Required action: Tally the lines containing "domain" in this data. Respond with the tally alone.

Data extract:
★ ★ ★ ★ ★
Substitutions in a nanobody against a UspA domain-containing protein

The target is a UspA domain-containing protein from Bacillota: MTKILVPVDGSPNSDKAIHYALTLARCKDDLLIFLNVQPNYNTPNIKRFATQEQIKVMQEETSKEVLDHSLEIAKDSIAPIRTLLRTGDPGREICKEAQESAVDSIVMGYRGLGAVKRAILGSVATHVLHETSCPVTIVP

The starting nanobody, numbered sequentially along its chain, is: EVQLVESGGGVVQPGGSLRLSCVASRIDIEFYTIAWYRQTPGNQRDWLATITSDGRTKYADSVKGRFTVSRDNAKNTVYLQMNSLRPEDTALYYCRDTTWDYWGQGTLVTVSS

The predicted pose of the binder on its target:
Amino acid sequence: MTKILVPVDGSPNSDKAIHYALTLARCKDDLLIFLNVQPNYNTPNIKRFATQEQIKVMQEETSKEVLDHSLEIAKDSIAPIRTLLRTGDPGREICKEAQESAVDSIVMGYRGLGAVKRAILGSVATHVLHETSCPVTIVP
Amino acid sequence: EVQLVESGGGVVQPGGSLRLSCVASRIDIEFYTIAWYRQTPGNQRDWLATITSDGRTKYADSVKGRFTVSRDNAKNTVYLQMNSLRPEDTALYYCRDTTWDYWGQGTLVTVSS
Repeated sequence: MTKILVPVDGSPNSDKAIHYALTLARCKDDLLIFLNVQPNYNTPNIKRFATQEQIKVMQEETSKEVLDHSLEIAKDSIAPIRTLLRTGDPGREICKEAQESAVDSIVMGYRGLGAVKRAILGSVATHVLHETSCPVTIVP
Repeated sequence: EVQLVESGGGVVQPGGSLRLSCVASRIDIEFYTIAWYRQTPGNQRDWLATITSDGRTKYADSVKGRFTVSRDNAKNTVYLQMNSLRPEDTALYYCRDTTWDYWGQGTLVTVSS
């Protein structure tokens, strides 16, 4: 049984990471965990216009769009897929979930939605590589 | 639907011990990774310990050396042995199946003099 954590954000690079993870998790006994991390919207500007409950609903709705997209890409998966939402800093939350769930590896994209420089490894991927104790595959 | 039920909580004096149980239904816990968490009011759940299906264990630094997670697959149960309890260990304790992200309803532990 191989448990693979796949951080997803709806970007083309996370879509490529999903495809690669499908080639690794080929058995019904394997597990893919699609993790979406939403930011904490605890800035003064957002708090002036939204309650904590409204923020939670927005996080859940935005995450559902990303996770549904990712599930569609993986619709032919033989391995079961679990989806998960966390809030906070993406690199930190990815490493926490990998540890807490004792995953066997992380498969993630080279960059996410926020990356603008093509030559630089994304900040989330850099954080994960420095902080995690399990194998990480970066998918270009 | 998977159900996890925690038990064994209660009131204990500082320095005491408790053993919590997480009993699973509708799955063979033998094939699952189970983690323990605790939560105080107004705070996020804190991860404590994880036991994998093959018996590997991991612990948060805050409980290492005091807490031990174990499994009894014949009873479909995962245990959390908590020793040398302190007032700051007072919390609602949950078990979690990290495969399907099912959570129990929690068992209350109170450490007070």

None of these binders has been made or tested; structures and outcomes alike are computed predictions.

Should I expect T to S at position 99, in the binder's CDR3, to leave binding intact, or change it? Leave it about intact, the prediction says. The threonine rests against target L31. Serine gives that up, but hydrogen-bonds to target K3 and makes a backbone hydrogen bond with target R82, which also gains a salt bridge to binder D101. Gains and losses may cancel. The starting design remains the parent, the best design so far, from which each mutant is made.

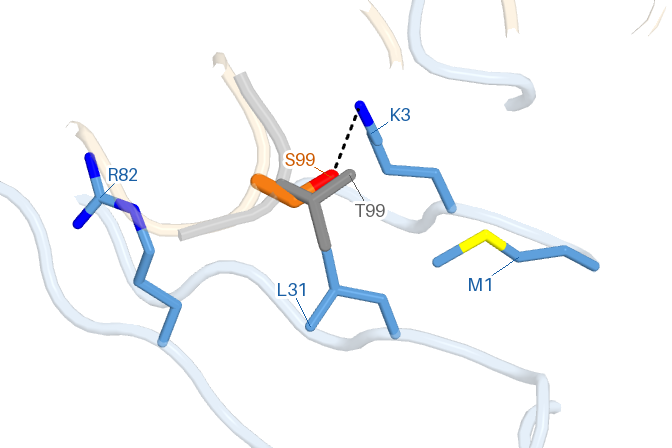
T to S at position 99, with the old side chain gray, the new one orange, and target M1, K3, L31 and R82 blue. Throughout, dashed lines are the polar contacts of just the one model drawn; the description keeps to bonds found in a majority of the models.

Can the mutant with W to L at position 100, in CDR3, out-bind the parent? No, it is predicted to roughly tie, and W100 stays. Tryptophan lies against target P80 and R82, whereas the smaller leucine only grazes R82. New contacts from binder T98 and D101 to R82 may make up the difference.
★ ★ ★ ★ ★
Output: 2